ALL THE MEN YOU SHOULD NEVER DATE
The Culture Snob The 
chances of this guy not owning a TV – and constantly going on about it – are pretty high. It’s not enough for him to detest rubbish telly and chart music, he has to let everyone else know, in the hope it’ll kill their buzz as well.
He’ll sigh deeply as The X Factor theme tune kicks in, asking you why you can’t do something “cultural”. What he really means is do something that you’ll probably find very boring, but will go along with for the sake of it.
It’ll more than likely involve sitting uncomfortably for what will feel like aeons while something in foreign happens on a stage in front of you. If you admit you haven’t enjoyed it, he’ll lecture you for a further zillion years on why you should at least appreciate its cultural relevance over the things you do actually enjoy. I’ve dated this man quite a lot; can you tell?

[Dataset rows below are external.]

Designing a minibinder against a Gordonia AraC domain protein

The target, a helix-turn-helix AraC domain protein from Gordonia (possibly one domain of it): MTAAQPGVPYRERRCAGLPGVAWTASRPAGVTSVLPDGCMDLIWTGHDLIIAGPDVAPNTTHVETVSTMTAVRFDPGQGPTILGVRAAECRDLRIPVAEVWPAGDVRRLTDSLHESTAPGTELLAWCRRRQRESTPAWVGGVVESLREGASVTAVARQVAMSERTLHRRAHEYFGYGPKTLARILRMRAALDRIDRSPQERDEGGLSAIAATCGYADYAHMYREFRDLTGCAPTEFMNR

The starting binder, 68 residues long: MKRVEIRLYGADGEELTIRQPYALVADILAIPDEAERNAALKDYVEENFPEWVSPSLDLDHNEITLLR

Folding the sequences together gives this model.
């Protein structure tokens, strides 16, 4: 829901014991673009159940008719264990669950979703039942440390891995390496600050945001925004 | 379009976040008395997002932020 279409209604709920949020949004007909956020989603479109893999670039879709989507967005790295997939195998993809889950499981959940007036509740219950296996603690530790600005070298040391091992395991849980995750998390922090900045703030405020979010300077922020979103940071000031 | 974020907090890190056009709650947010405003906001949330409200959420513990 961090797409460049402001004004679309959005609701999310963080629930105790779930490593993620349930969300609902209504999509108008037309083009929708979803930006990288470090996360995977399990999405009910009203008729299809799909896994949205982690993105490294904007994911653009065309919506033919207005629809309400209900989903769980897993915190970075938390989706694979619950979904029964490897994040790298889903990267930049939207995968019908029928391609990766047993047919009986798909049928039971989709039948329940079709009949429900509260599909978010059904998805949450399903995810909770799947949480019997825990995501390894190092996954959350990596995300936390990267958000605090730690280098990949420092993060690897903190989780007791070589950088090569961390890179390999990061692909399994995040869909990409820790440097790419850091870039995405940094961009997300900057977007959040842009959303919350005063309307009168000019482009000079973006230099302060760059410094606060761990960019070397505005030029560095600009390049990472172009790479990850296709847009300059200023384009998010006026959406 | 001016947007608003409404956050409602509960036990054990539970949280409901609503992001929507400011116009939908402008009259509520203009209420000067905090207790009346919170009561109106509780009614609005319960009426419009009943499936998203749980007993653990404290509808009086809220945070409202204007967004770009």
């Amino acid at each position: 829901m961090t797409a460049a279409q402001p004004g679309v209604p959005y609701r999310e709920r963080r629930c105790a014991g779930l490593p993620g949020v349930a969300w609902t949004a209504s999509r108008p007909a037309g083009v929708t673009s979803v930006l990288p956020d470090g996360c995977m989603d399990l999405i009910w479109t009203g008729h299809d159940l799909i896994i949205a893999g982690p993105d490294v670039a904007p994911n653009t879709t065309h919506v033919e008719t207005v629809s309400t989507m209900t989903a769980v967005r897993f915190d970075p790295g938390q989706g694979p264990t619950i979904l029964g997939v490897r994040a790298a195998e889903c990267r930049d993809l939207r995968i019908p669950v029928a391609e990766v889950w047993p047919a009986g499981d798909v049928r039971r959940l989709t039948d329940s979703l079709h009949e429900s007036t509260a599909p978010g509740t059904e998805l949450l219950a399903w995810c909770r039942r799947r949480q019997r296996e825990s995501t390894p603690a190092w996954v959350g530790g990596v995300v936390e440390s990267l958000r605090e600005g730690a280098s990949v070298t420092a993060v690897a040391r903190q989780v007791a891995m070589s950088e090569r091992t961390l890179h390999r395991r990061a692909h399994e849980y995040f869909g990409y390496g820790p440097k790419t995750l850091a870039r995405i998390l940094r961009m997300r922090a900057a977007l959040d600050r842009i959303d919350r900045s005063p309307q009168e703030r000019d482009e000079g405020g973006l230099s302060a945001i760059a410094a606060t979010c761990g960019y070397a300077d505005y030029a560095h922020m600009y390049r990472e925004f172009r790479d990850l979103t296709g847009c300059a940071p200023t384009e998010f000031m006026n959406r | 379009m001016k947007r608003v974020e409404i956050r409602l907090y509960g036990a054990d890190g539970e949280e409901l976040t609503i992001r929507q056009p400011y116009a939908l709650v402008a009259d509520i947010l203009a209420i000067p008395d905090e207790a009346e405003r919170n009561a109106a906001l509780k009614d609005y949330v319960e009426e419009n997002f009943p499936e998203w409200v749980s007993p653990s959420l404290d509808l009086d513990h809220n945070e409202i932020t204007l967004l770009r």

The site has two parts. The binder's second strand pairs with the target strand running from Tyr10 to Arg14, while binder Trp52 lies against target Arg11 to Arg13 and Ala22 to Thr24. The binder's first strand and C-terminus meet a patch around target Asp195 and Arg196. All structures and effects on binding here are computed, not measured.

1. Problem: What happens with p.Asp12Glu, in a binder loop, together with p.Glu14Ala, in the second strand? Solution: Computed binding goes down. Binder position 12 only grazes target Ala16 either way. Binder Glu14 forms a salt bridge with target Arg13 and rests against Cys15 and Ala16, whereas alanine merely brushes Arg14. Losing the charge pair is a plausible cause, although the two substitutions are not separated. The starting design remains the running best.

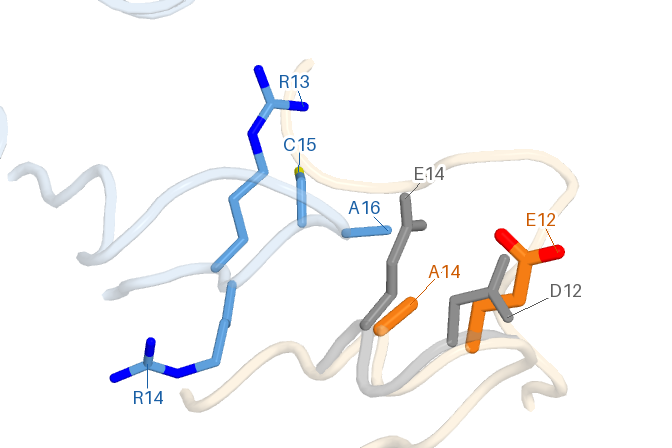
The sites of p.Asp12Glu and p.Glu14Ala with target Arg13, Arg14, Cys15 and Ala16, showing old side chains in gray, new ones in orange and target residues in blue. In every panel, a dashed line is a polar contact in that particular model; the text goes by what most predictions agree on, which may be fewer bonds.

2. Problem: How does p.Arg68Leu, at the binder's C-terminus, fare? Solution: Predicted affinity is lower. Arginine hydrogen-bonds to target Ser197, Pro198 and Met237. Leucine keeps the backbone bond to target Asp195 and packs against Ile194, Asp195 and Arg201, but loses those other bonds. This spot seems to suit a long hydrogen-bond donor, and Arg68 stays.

As your eyes glaze over and you start to drift away, he’ll recommend you go and see it again so you can really take it all in. By then, you’d do literally anything to watch a double episode of Strictly.
The solution Turn your cultural outings into currency – for every Czech art house film about incest you have to endure, he must watch an entire series of Come Dine With Me. Either you’ll end up married or he’ll sod off and find someone else to bore. --------
The Shadow When 
Dusty Springfield first sang I Only Want To Be With You, she probably didn’t realise that some guys were going to adopt it as their mantra.
The Shadow is the boyfriend who, like a severe bout of tonsillitis and Jessie J, simply won’t go away. They say absence makes the heart grow fonder, but this guy never gives you the opportunity. Someone telling you they want to spend all their time with you is kind of sweet, but after a while you realise personal space is just as important when you’re madly in love.
After the tenth time you have to pause a conversation with a pal to explain to your lover the meaning of the convoluted injoke you’ve just quipped, you start to wonder why this man of yours can’t go get some mates of his own.
Sure, he’s always there when you need him, but sadly he’s also a permanent fixture when you don’t. His own friends have long since given up hope of seeing him again while he’s attached. “That’s just what Matt’s like when he gets a boyfriend,” they say as they sip their cappuccinos in the blissful silence his absence creates. And, yes, they’re always called Matt.
He doesn’t just want you to be known as a couple, he wants to become as one – a hive mind. Eventually, you’ll become so sick and tired of seeing him, your throat will tighten when he kisses you, and you invent a chronic case of diarrhoea just to get some alone time in the loo.
The solution If you already date this guy, it might be time to invent a reason to be away a lot – maybe with your job or to see family. Take a little longer to answer texts and don’t always be available when he wants to see you. It might take a bit of tough love, but you’re going to have to teach him that you’re very much your own person.